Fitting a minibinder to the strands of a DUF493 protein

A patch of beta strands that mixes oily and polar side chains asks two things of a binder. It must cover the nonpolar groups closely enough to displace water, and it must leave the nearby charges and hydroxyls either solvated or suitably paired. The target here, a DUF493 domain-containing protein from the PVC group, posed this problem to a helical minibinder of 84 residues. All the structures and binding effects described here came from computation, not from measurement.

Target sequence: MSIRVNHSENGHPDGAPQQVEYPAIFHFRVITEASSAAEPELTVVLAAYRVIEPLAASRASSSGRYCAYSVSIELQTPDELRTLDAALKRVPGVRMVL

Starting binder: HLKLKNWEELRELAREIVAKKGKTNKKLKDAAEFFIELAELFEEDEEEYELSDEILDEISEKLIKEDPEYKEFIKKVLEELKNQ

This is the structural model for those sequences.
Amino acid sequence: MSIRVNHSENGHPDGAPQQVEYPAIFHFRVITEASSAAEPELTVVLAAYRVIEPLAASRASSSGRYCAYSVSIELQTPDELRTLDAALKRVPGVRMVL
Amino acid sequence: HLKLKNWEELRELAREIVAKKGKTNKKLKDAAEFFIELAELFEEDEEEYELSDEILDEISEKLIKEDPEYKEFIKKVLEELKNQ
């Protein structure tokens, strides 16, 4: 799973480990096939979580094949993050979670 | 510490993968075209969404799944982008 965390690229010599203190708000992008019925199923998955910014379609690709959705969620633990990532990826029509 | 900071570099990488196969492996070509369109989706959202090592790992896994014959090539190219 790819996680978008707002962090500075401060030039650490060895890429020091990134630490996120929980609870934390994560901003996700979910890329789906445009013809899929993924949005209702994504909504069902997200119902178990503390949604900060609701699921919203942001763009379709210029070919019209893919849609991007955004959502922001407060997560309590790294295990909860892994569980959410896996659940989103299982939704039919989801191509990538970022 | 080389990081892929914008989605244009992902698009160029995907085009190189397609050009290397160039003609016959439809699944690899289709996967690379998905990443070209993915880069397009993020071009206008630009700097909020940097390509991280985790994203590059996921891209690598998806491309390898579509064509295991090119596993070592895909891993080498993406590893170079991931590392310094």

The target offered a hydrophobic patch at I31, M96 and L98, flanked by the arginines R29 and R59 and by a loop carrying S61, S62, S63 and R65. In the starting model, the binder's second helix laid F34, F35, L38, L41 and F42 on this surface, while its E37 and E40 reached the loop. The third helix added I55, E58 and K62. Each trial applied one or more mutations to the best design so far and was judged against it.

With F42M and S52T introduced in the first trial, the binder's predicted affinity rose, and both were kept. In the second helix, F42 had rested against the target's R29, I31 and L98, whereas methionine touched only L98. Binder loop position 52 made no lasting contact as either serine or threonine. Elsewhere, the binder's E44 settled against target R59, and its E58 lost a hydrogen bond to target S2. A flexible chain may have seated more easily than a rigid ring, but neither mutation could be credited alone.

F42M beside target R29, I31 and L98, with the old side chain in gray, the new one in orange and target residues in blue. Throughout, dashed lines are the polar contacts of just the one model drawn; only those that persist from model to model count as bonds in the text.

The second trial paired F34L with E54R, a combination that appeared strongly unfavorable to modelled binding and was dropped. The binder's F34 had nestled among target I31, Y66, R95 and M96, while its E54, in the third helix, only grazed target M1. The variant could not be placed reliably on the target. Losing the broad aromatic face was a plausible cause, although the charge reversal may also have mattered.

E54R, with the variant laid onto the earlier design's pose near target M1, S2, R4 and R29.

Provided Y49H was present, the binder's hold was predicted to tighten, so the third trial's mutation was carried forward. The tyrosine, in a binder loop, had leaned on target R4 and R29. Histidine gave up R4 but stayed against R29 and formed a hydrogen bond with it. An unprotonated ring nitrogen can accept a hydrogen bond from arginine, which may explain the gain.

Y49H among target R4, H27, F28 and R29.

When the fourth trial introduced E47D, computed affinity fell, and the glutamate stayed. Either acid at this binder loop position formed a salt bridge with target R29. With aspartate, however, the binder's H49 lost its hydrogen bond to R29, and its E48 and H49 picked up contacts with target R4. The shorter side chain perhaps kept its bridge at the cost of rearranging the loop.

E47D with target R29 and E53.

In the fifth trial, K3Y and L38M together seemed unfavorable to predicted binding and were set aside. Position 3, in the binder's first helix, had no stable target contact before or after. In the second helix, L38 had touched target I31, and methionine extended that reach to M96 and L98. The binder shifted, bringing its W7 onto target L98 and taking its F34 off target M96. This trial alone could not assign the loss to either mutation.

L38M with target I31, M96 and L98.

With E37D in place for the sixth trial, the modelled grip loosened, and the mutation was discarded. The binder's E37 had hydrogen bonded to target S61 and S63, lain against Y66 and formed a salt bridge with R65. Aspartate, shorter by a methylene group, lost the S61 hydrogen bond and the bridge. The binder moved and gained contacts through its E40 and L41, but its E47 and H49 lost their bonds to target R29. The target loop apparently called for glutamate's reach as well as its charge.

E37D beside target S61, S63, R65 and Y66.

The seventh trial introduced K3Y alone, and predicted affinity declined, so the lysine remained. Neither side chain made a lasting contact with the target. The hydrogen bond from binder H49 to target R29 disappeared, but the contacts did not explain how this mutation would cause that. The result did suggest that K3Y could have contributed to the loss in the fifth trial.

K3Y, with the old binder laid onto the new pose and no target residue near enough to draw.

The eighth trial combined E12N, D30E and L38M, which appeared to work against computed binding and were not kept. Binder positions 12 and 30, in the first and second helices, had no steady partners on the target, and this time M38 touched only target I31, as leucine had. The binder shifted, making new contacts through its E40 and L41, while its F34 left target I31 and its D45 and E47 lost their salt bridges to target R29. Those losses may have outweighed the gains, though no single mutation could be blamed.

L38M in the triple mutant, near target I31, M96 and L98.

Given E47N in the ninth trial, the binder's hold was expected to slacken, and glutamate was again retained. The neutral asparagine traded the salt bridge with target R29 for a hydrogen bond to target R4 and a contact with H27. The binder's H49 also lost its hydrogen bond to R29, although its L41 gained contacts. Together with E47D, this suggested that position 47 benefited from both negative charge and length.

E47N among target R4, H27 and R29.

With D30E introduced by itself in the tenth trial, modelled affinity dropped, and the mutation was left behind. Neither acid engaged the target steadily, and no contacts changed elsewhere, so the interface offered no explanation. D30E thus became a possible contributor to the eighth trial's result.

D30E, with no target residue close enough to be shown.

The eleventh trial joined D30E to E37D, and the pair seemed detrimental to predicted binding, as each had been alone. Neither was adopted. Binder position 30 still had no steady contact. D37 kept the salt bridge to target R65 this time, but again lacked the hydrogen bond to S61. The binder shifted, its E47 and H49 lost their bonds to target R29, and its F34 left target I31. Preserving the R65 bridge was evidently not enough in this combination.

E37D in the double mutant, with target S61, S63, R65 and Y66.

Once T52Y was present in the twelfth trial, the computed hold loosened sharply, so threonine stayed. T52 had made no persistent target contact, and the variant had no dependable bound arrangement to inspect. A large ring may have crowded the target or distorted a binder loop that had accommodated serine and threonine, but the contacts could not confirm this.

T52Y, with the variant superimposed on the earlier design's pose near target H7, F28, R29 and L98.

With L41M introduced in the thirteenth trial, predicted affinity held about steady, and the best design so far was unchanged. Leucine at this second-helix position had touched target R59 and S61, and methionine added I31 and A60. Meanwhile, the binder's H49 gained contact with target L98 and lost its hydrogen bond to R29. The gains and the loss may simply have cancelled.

________

- [Work to be completed] Return the material above in full, exactly as it appears.

- [Expected output]
Fitting a minibinder to the strands of a DUF493 protein

A patch of beta strands that mixes oily and polar side chains asks two things of a binder. It must cover the nonpolar groups closely enough to displace water, and it must leave the nearby charges and hydroxyls either solvated or suitably paired. The target here, a DUF493 domain-containing protein from the PVC group, posed this problem to a helical minibinder of 84 residues. All the structures and binding effects described here came from computation, not from measurement.

Target sequence: MSIRVNHSENGHPDGAPQQVEYPAIFHFRVITEASSAAEPELTVVLAAYRVIEPLAASRASSSGRYCAYSVSIELQTPDELRTLDAALKRVPGVRMVL

Starting binder: HLKLKNWEELRELAREIVAKKGKTNKKLKDAAEFFIELAELFEEDEEEYELSDEILDEISEKLIKEDPEYKEFIKKVLEELKNQ

This is the structural model for those sequences.
Amino acid sequence: MSIRVNHSENGHPDGAPQQVEYPAIFHFRVITEASSAAEPELTVVLAAYRVIEPLAASRASSSGRYCAYSVSIELQTPDELRTLDAALKRVPGVRMVL
Amino acid sequence: HLKLKNWEELRELAREIVAKKGKTNKKLKDAAEFFIELAELFEEDEEEYELSDEILDEISEKLIKEDPEYKEFIKKVLEELKNQ
């Protein structure tokens, strides 16, 4: 799973480990096939979580094949993050979670 | 510490993968075209969404799944982008 965390690229010599203190708000992008019925199923998955910014379609690709959705969620633990990532990826029509 | 900071570099990488196969492996070509369109989706959202090592790992896994014959090539190219 790819996680978008707002962090500075401060030039650490060895890429020091990134630490996120929980609870934390994560901003996700979910890329789906445009013809899929993924949005209702994504909504069902997200119902178990503390949604900060609701699921919203942001763009379709210029070919019209893919849609991007955004959502922001407060997560309590790294295990909860892994569980959410896996659940989103299982939704039919989801191509990538970022 | 080389990081892929914008989605244009992902698009160029995907085009190189397609050009290397160039003609016959439809699944690899289709996967690379998905990443070209993915880069397009993020071009206008630009700097909020940097390509991280985790994203590059996921891209690598998806491309390898579509064509295991090119596993070592895909891993080498993406590893170079991931590392310094």

The target offered a hydrophobic patch at I31, M96 and L98, flanked by the arginines R29 and R59 and by a loop carrying S61, S62, S63 and R65. In the starting model, the binder's second helix laid F34, F35, L38, L41 and F42 on this surface, while its E37 and E40 reached the loop. The third helix added I55, E58 and K62. Each trial applied one or more mutations to the best design so far and was judged against it.

With F42M and S52T introduced in the first trial, the binder's predicted affinity rose, and both were kept. In the second helix, F42 had rested against the target's R29, I31 and L98, whereas methionine touched only L98. Binder loop position 52 made no lasting contact as either serine or threonine. Elsewhere, the binder's E44 settled against target R59, and its E58 lost a hydrogen bond to target S2. A flexible chain may have seated more easily than a rigid ring, but neither mutation could be credited alone.

F42M beside target R29, I31 and L98, with the old side chain in gray, the new one in orange and target residues in blue. Throughout, dashed lines are the polar contacts of just the one model drawn; only those that persist from model to model count as bonds in the text.

The second trial paired F34L with E54R, a combination that appeared strongly unfavorable to modelled binding and was dropped. The binder's F34 had nestled among target I31, Y66, R95 and M96, while its E54, in the third helix, only grazed target M1. The variant could not be placed reliably on the target. Losing the broad aromatic face was a plausible cause, although the charge reversal may also have mattered.

E54R, with the variant laid onto the earlier design's pose near target M1, S2, R4 and R29.

Provided Y49H was present, the binder's hold was predicted to tighten, so the third trial's mutation was carried forward. The tyrosine, in a binder loop, had leaned on target R4 and R29. Histidine gave up R4 but stayed against R29 and formed a hydrogen bond with it. An unprotonated ring nitrogen can accept a hydrogen bond from arginine, which may explain the gain.

Y49H among target R4, H27, F28 and R29.

When the fourth trial introduced E47D, computed affinity fell, and the glutamate stayed. Either acid at this binder loop position formed a salt bridge with target R29. With aspartate, however, the binder's H49 lost its hydrogen bond to R29, and its E48 and H49 picked up contacts with target R4. The shorter side chain perhaps kept its bridge at the cost of rearranging the loop.

E47D with target R29 and E53.

In the fifth trial, K3Y and L38M together seemed unfavorable to predicted binding and were set aside. Position 3, in the binder's first helix, had no stable target contact before or after. In the second helix, L38 had touched target I31, and methionine extended that reach to M96 and L98. The binder shifted, bringing its W7 onto target L98 and taking its F34 off target M96. This trial alone could not assign the loss to either mutation.

L38M with target I31, M96 and L98.

With E37D in place for the sixth trial, the modelled grip loosened, and the mutation was discarded. The binder's E37 had hydrogen bonded to target S61 and S63, lain against Y66 and formed a salt bridge with R65. Aspartate, shorter by a methylene group, lost the S61 hydrogen bond and the bridge. The binder moved and gained contacts through its E40 and L41, but its E47 and H49 lost their bonds to target R29. The target loop apparently called for glutamate's reach as well as its charge.

E37D beside target S61, S63, R65 and Y66.

The seventh trial introduced K3Y alone, and predicted affinity declined, so the lysine remained. Neither side chain made a lasting contact with the target. The hydrogen bond from binder H49 to target R29 disappeared, but the contacts did not explain how this mutation would cause that. The result did suggest that K3Y could have contributed to the loss in the fifth trial.

K3Y, with the old binder laid onto the new pose and no target residue near enough to draw.

The eighth trial combined E12N, D30E and L38M, which appeared to work against computed binding and were not kept. Binder positions 12 and 30, in the first and second helices, had no steady partners on the target, and this time M38 touched only target I31, as leucine had. The binder shifted, making new contacts through its E40 and L41, while its F34 left target I31 and its D45 and E47 lost their salt bridges to target R29. Those losses may have outweighed the gains, though no single mutation could be blamed.

L38M in the triple mutant, near target I31, M96 and L98.

Given E47N in the ninth trial, the binder's hold was expected to slacken, and glutamate was again retained. The neutral asparagine traded the salt bridge with target R29 for a hydrogen bond to target R4 and a contact with H27. The binder's H49 also lost its hydrogen bond to R29, although its L41 gained contacts. Together with E47D, this suggested that position 47 benefited from both negative charge and length.

E47N among target R4, H27 and R29.

With D30E introduced by itself in the tenth trial, modelled affinity dropped, and the mutation was left behind. Neither acid engaged the target steadily, and no contacts changed elsewhere, so the interface offered no explanation. D30E thus became a possible contributor to the eighth trial's result.

D30E, with no target residue close enough to be shown.

The eleventh trial joined D30E to E37D, and the pair seemed detrimental to predicted binding, as each had been alone. Neither was adopted. Binder position 30 still had no steady contact. D37 kept the salt bridge to target R65 this time, but again lacked the hydrogen bond to S61. The binder shifted, its E47 and H49 lost their bonds to target R29, and its F34 left target I31. Preserving the R65 bridge was evidently not enough in this combination.

E37D in the double mutant, with target S61, S63, R65 and Y66.

Once T52Y was present in the twelfth trial, the computed hold loosened sharply, so threonine stayed. T52 had made no persistent target contact, and the variant had no dependable bound arrangement to inspect. A large ring may have crowded the target or distorted a binder loop that had accommodated serine and threonine, but the contacts could not confirm this.

T52Y, with the variant superimposed on the earlier design's pose near target H7, F28, R29 and L98.

With L41M introduced in the thirteenth trial, predicted affinity held about steady, and the best design so far was unchanged. Leucine at this second-helix position had touched target R59 and S61, and methionine added I31 and A60. Meanwhile, the binder's H49 gained contact with target L98 and lost its hydrogen bond to R29. The gains and the loss may simply have cancelled.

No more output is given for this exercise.